Survival time is defined as the time to the occurrence of a specific event, which may be the development of a disease, response to a treatment, relapse, or death. Survival analysis has been extended to fields beyond biomedical studies to include electrical engineering, sociology, and marketing. An example of survival time in sociology might be the duration of first marriages.
A common complication of survival data are censored observations. A censored observation is one where the given event of interest wasn’t recorded, either because the subject was lost to the study, or because the study ended before the event occurred. The emphasis of the procedures in the chapter are those that can handle censored observations.
The distribution of survival times are described using the survivorship function (or survivor function) and the hazard function. The survivorship function S(t) is defined as the probability that an individual survives longer than t. The hazard function h(t) gives the conditional failure rate. It’s the probability of failure during a small time interval assuming that the individual has survived to the beginning of the interval.
The Kaplan-Meier procedure computes the Kaplan-Meier product limit estimates of the survival functions. This method of estimating the survival functions can handle censored data and doesn’t require any assumptions about the form of the survival function. It’s appropriate for small and large data sets. The survivorship and hazard functions can be plotted.
The Two-Sample Survival Tests procedure computes five nonparametric tests for comparing two survival distributions: Gehan-Wilcoxon Test, Cox-Mantel Test, Logrank Test, Peto-Wilcoxon Test, and Cox's F Test. These tests are based on the ranks of the survival times and work for censored or uncensored observations.
The Multi-Sample Survival Tests procedure computes three nonparametric tests for comparing three or more survival distributions: Gehan-Wilcoxon Test, Logrank Test, and the Peto-Wilcoxon Test. These tests can be used to compare survival times for censored data.
The Mantel-Haenzel Test is used to compare survival experience between two groups when adjustments for other prognostic factors are needed. It’s often used in clinical and epidemiologic studies as a method of controlling the effects of confounding variables.

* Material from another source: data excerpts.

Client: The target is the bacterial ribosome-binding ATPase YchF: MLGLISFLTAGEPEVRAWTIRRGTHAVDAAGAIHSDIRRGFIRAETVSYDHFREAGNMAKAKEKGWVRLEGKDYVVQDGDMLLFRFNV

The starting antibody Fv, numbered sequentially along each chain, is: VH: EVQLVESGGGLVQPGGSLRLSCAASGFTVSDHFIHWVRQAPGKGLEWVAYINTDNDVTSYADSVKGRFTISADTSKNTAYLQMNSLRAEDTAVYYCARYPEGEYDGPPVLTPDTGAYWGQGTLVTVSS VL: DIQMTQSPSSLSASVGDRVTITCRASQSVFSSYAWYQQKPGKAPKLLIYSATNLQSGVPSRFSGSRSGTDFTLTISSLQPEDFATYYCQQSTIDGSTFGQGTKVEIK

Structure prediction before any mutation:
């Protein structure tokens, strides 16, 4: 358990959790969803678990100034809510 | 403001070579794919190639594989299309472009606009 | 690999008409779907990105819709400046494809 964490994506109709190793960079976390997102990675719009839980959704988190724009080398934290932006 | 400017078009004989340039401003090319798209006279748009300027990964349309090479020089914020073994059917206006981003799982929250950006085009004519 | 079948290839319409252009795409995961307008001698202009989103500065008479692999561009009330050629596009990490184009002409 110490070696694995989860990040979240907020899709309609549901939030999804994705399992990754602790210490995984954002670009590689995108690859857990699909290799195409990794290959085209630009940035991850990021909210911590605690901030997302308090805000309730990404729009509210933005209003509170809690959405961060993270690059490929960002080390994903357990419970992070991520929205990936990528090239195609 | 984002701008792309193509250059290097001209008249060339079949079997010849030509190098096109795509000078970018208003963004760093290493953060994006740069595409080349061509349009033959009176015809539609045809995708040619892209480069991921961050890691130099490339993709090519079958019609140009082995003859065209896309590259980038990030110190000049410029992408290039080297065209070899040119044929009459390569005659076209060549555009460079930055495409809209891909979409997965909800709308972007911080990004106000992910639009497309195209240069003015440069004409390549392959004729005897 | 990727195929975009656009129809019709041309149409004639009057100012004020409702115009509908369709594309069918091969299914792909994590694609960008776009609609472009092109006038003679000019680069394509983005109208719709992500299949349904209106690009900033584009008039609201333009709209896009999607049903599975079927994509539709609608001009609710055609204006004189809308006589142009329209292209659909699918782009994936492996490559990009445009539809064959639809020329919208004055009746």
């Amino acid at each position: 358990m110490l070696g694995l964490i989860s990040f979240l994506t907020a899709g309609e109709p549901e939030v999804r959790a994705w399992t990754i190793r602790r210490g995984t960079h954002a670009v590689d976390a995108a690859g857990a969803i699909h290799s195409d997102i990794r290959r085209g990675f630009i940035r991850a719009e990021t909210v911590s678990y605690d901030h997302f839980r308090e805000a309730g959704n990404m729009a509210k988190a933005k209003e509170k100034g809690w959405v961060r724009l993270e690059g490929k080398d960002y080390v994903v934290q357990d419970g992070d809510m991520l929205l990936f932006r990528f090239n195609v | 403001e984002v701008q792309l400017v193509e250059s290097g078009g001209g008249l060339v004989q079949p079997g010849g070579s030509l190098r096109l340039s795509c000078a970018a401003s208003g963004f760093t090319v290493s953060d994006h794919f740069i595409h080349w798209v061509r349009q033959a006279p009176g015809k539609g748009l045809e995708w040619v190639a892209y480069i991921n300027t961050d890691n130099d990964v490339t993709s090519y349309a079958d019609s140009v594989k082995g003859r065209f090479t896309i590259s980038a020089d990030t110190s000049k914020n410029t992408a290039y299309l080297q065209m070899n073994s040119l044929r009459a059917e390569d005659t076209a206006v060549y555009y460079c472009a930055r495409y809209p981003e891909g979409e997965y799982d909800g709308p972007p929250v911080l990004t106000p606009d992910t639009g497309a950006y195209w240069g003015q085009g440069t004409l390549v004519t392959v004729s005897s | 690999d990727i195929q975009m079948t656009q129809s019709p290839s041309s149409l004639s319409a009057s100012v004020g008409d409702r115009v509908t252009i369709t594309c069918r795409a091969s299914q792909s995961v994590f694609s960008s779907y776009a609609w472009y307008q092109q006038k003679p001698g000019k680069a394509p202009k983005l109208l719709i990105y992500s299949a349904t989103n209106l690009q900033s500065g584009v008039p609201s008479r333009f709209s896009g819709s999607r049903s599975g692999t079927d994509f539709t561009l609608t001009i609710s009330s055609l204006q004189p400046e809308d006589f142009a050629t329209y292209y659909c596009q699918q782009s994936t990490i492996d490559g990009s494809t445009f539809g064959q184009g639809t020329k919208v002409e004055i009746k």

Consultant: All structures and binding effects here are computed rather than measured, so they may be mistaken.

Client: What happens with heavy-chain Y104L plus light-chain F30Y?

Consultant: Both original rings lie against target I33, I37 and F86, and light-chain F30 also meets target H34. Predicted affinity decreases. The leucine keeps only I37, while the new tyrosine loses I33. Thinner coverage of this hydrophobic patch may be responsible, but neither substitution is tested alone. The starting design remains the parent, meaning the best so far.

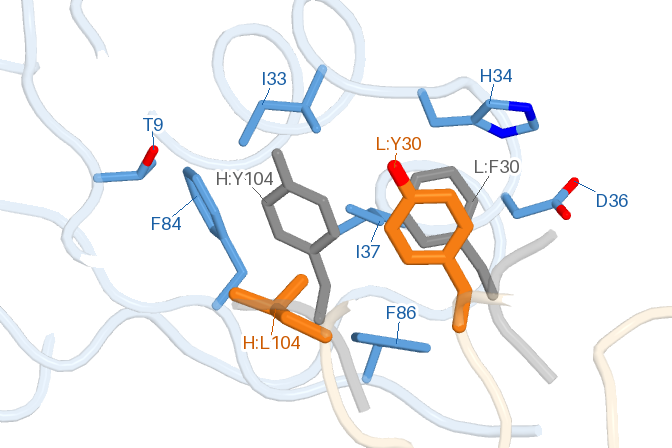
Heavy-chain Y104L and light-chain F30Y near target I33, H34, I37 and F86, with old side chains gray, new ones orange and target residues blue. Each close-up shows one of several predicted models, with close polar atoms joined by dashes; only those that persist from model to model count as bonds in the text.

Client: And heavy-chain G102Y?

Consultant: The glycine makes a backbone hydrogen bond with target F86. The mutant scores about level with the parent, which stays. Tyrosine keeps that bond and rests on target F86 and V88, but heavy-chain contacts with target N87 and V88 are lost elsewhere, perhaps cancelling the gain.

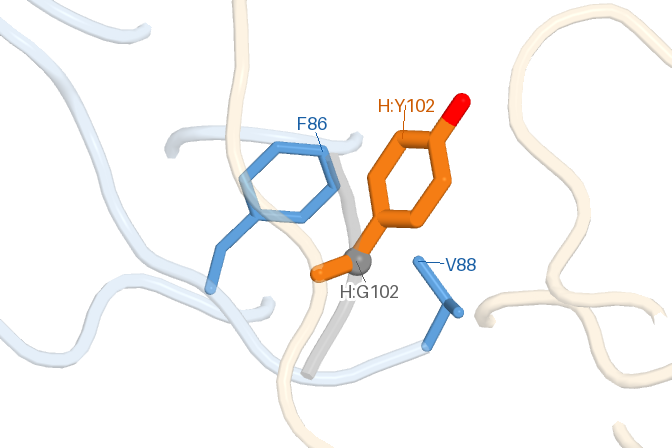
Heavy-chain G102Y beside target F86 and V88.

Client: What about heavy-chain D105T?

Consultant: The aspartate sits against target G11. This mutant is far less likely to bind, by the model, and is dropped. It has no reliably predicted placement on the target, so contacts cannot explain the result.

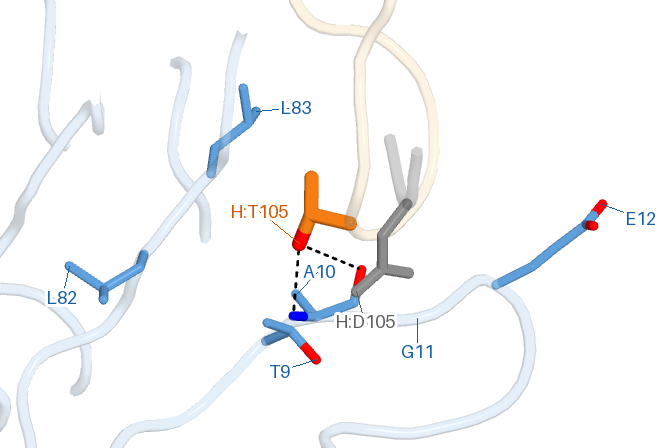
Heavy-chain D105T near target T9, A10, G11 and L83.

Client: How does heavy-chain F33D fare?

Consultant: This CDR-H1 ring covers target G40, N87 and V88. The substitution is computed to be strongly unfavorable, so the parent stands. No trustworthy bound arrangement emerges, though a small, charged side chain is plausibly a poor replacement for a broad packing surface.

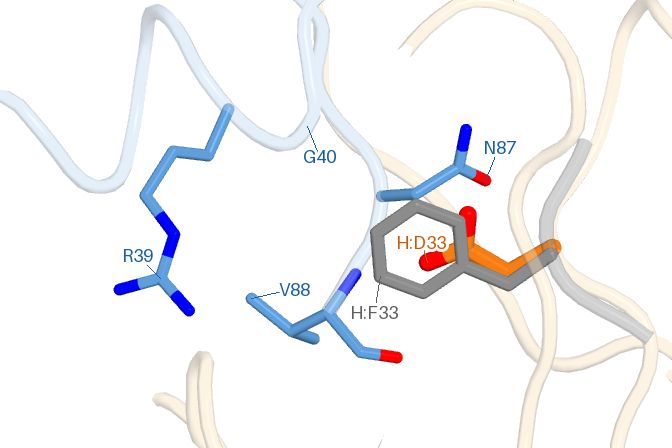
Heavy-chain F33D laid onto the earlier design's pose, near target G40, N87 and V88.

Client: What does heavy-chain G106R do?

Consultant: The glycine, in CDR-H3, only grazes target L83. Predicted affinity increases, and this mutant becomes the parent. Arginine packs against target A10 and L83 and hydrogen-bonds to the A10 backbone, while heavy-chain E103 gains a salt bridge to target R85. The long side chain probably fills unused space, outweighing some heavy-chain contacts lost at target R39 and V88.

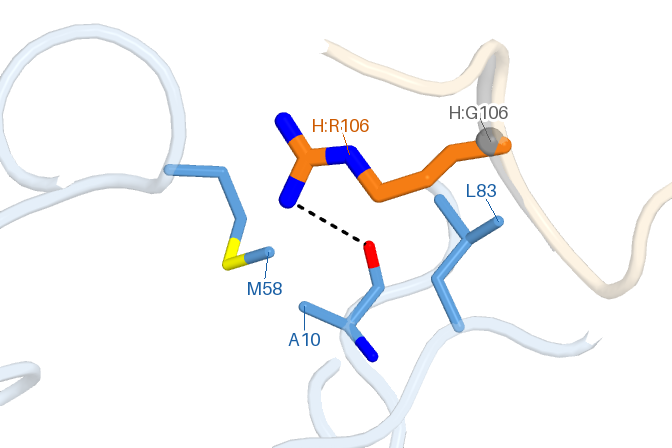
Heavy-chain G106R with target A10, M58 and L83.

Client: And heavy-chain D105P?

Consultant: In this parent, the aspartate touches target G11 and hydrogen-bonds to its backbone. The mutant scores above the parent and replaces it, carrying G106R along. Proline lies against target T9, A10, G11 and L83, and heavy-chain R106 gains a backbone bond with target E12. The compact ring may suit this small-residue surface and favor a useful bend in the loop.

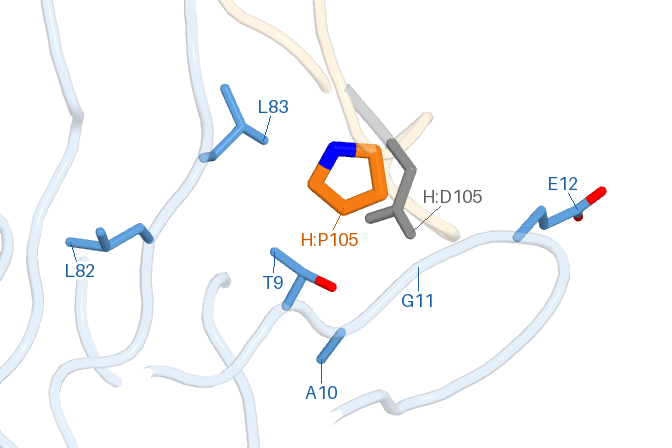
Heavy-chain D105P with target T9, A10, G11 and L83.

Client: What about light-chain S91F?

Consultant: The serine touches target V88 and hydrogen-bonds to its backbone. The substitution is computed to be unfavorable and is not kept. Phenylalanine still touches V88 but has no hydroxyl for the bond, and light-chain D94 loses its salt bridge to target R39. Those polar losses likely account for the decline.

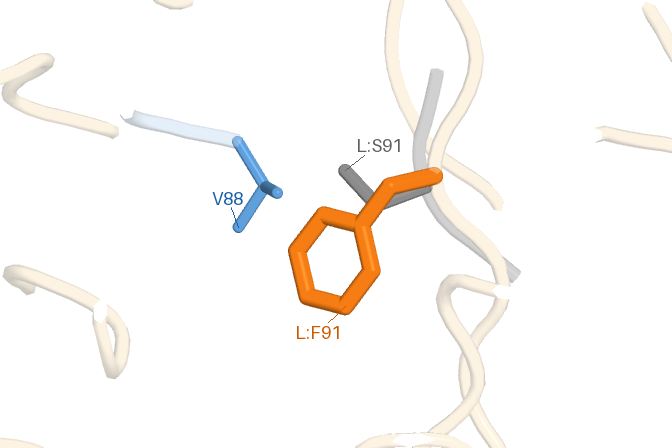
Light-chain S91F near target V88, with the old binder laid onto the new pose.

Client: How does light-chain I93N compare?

The Proportional Hazards Regression procedure computes Cox’s proportional hazards regression for survival data. It can be used to establish the statistical relationship between survival time and independent variables or covariates measured on the subjects. The reports include a regression coefficient table, likelihood test for the overall model, and a variance-covariance matrix of the coefficients. The regression coefficients can be used to compute relative risk, a measure of the effect of a factor on a subject’s survival time.